Wingless
The doctor confirms that my father has seen the last twilight
from where he was lying, a place of stillness,
a place where life stops like a train.
At that point, he is fully broken—soul and body—
and he asks if I want his body customized for grief,
his body scarred from the shackle binding it, as my inheritance.
This body has sung a hopeful song into a requiem.
This body he says carried him this far, if not a Methuselah’s distance,
at least lived enough to constellate a tale far from what he was told,
what he read in the history books, about us,
about Africa, about mistaken identity—
what they said we were and we are not,
what they said we have and we do not have.

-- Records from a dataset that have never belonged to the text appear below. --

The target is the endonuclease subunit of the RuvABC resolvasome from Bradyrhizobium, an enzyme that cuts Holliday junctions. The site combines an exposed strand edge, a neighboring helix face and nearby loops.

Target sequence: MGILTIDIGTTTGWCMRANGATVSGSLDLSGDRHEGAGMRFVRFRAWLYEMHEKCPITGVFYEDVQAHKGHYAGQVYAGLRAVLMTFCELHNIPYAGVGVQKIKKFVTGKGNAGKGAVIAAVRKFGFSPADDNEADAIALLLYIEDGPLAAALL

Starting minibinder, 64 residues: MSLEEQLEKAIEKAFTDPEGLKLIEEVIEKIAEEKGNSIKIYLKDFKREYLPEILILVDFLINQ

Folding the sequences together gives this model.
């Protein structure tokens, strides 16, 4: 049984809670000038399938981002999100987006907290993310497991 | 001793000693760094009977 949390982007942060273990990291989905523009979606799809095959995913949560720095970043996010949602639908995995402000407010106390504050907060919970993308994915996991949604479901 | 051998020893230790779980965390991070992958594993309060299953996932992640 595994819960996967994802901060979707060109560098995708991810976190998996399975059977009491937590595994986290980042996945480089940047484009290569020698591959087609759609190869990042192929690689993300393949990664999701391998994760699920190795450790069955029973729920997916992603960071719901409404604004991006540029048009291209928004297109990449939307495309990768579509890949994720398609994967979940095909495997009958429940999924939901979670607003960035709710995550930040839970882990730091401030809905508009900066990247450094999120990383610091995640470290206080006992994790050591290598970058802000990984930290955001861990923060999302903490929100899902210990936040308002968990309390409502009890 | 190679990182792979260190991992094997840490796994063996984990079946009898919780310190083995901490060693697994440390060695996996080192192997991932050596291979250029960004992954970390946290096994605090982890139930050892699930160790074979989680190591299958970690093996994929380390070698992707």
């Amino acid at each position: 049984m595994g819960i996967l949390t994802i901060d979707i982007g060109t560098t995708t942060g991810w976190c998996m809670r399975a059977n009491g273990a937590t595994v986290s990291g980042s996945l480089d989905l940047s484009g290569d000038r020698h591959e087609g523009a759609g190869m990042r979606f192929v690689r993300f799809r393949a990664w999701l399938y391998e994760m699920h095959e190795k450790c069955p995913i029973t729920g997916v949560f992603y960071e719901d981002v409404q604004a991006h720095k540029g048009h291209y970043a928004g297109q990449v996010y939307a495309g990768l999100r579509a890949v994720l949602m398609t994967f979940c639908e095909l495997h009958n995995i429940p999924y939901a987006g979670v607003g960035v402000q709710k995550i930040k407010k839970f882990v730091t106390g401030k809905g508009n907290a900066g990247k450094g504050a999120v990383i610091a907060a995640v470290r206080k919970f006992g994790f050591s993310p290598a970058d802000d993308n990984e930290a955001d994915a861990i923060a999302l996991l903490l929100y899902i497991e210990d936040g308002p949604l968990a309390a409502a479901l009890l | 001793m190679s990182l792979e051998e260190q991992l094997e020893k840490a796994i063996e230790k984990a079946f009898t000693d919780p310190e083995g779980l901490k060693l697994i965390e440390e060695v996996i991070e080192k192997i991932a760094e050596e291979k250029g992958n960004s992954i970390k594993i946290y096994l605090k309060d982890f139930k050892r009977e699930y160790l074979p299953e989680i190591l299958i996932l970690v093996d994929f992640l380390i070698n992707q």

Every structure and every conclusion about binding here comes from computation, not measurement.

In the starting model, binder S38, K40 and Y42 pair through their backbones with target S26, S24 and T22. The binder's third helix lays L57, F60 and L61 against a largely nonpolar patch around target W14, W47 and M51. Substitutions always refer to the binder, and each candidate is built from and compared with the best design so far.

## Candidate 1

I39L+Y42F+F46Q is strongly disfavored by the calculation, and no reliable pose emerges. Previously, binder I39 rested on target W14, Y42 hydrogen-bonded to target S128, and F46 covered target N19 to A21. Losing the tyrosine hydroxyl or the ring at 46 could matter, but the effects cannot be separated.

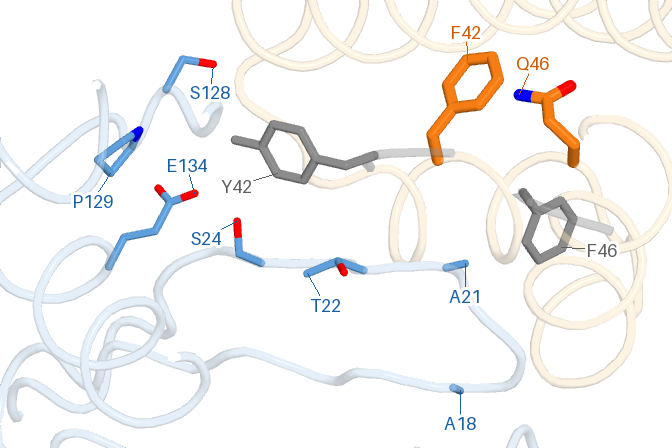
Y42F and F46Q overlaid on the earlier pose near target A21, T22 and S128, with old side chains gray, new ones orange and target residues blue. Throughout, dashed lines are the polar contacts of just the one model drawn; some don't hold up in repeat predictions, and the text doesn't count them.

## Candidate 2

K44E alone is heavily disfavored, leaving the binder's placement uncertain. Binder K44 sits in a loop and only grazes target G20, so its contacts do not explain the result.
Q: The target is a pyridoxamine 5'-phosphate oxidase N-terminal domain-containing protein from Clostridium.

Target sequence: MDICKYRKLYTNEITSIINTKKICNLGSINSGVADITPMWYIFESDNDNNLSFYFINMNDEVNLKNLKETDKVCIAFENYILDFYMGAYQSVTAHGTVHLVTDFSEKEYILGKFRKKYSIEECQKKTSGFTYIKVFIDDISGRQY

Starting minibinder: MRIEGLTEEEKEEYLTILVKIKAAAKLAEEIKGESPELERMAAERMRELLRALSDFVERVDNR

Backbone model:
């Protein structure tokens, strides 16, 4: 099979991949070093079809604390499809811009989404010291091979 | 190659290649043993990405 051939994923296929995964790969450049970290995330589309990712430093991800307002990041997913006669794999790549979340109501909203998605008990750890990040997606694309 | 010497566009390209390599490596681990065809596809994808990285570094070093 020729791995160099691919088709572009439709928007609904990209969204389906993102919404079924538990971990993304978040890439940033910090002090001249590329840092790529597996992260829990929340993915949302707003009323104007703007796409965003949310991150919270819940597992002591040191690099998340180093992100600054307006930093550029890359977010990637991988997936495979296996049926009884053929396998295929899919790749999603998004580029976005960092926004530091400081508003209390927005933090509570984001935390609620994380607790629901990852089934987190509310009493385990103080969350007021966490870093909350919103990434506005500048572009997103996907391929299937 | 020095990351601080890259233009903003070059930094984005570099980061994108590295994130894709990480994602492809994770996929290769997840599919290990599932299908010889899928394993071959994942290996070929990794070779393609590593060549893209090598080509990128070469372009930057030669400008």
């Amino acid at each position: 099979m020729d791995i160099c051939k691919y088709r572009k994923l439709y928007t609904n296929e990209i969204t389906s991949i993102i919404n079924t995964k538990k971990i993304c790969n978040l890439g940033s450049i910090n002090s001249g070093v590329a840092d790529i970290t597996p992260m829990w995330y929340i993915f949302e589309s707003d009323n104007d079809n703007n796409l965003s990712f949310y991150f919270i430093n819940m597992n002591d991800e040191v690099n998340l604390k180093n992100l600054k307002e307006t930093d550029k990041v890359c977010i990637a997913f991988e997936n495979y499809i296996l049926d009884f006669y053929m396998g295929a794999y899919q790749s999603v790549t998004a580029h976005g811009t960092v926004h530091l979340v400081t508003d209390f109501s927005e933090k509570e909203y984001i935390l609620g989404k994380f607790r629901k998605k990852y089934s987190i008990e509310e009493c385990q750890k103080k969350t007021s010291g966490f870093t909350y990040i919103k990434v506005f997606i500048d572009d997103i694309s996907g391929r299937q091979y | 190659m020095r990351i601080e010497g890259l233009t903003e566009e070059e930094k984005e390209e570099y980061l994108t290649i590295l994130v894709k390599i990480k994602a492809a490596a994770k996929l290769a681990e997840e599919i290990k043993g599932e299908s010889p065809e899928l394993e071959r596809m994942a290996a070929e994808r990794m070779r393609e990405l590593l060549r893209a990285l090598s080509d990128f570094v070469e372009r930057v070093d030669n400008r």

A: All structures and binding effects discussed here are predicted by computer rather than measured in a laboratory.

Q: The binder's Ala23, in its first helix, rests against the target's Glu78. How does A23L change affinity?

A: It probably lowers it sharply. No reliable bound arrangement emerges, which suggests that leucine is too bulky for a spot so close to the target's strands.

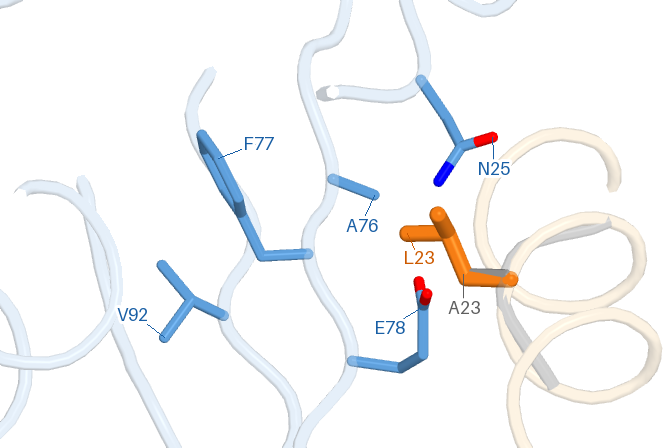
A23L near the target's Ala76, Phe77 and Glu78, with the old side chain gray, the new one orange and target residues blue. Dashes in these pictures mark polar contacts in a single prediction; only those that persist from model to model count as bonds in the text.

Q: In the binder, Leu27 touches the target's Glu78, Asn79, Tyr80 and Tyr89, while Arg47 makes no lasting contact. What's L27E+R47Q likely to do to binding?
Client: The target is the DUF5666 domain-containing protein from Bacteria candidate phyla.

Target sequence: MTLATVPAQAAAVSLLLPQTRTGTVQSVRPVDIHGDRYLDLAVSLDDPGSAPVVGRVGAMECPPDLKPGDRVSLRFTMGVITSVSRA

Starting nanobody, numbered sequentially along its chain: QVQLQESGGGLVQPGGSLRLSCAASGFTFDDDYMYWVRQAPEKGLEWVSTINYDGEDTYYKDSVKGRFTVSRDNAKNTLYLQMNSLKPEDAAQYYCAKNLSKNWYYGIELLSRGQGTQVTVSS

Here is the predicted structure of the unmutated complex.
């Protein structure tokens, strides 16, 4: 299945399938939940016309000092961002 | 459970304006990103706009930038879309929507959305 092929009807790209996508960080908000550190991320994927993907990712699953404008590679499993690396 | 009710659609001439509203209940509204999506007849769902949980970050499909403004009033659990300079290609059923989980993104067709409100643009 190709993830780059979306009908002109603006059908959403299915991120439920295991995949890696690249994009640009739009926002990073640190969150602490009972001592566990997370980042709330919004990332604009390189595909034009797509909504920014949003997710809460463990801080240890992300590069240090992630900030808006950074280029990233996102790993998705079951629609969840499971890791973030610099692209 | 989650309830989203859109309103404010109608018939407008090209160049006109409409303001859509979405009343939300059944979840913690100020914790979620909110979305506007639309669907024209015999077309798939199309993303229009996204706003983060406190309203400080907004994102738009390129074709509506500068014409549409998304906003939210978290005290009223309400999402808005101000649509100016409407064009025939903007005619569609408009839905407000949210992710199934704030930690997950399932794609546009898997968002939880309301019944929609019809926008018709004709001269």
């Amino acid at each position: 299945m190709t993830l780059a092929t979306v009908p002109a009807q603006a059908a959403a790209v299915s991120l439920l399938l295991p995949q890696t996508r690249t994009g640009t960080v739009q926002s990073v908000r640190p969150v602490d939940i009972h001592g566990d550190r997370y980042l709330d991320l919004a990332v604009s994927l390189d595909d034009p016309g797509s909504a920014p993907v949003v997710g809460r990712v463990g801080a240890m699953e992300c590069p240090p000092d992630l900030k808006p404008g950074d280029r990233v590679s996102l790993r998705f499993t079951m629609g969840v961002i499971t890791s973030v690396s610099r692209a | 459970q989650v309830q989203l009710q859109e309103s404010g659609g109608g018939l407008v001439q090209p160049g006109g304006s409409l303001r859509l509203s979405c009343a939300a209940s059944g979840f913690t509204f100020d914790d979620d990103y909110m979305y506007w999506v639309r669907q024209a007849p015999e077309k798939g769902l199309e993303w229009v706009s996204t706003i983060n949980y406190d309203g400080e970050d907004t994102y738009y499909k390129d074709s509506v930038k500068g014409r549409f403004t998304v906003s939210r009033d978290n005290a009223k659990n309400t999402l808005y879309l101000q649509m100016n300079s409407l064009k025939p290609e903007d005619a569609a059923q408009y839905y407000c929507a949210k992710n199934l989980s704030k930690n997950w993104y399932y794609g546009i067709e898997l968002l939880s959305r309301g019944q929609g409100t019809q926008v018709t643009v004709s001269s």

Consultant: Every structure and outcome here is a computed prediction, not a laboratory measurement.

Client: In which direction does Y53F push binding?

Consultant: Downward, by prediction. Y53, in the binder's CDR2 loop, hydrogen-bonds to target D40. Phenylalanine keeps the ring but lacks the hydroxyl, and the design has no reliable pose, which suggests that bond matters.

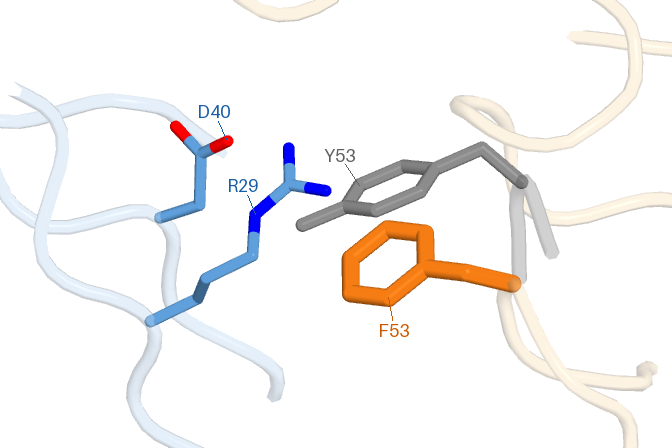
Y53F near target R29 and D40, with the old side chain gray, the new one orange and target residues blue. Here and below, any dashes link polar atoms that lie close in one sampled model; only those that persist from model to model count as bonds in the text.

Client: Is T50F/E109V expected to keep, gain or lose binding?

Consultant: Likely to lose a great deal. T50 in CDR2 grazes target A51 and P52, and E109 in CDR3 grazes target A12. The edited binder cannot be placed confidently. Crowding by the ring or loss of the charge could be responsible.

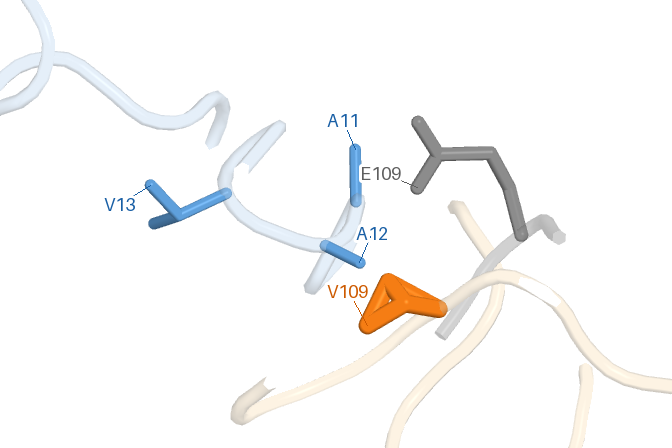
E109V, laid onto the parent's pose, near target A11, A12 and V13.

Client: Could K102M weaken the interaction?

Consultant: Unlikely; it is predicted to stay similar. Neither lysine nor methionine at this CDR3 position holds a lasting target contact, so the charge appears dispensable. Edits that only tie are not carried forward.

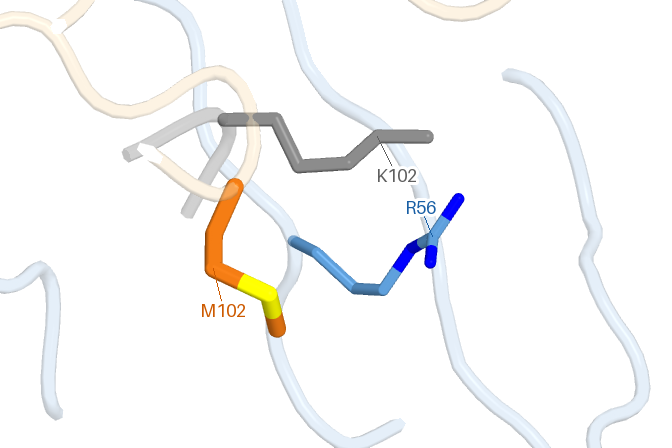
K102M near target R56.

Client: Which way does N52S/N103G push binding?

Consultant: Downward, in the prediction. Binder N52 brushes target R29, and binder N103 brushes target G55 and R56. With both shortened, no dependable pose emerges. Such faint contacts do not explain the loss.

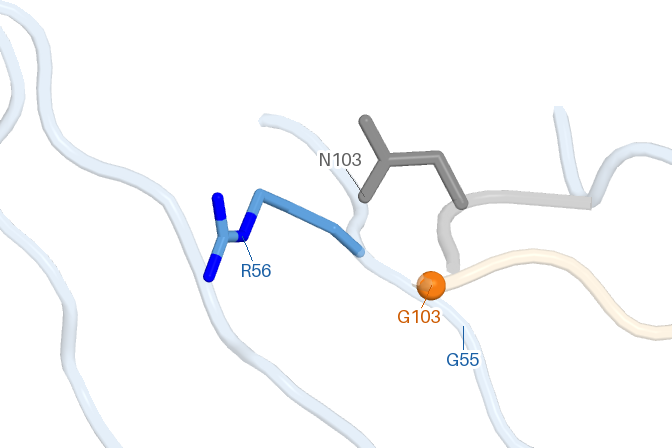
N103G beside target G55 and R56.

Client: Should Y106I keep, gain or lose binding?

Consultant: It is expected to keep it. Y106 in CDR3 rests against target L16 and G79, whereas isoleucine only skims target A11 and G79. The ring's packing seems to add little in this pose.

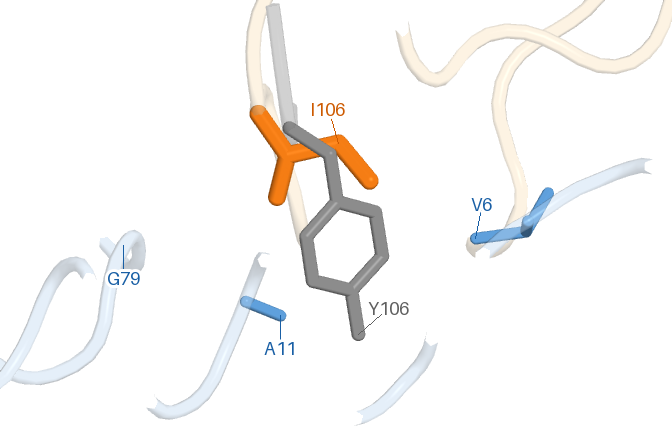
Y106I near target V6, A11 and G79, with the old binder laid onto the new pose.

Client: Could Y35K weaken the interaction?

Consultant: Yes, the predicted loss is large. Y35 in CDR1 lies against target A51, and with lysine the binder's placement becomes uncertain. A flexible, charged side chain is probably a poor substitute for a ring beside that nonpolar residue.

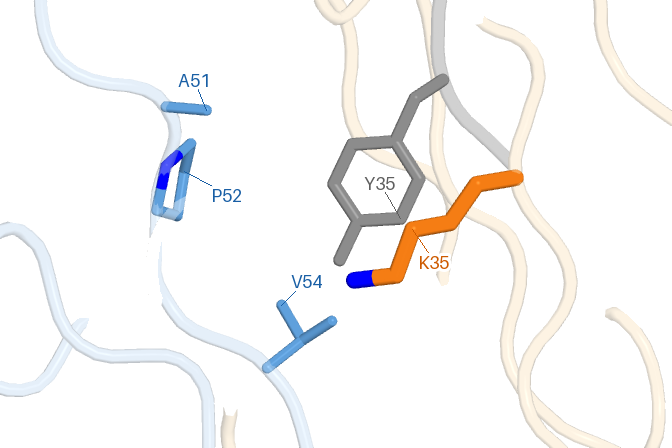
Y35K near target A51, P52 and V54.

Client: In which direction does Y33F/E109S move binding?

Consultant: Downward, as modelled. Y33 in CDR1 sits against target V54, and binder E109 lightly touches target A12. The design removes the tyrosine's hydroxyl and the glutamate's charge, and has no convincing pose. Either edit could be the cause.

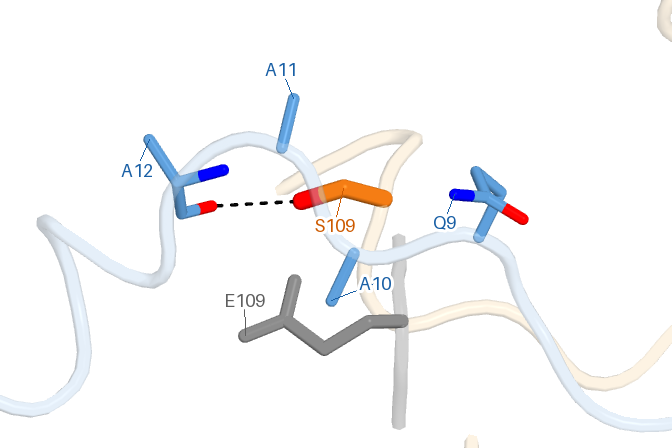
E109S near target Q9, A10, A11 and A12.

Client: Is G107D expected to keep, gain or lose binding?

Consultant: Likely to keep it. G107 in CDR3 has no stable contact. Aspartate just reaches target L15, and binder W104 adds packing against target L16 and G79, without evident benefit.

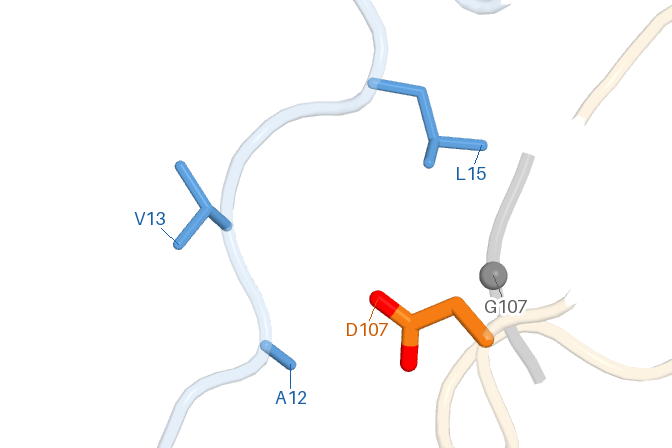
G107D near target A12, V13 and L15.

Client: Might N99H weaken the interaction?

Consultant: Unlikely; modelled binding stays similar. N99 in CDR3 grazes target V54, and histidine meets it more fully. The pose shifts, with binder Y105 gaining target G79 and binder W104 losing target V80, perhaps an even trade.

In the story his father told him, Africa is a free land.
What my history teacher taught me shows almost the whole world
agrees with grandpa. Do they know Africa’s kind of bird doesn’t fly,
doesn’t go beyond the cage? No, not close to the border.
No, not when it’s Black, the colour they hate to see in the cloud.
Into a new era, the wor(l)d of God shapeshifts,
and everything high tech, even slavery, is now contemporary.
Like other children, in lonely little homes, tired of being caged,
weary of being wingless, at a point of war,
at a point of losing their identity, making paper planes,
I learnt freedom begins with art. And many times,
I’ve drawn the map of Africa on a paper plane, flown it deep
into the heavens for God to understand how much I want her free.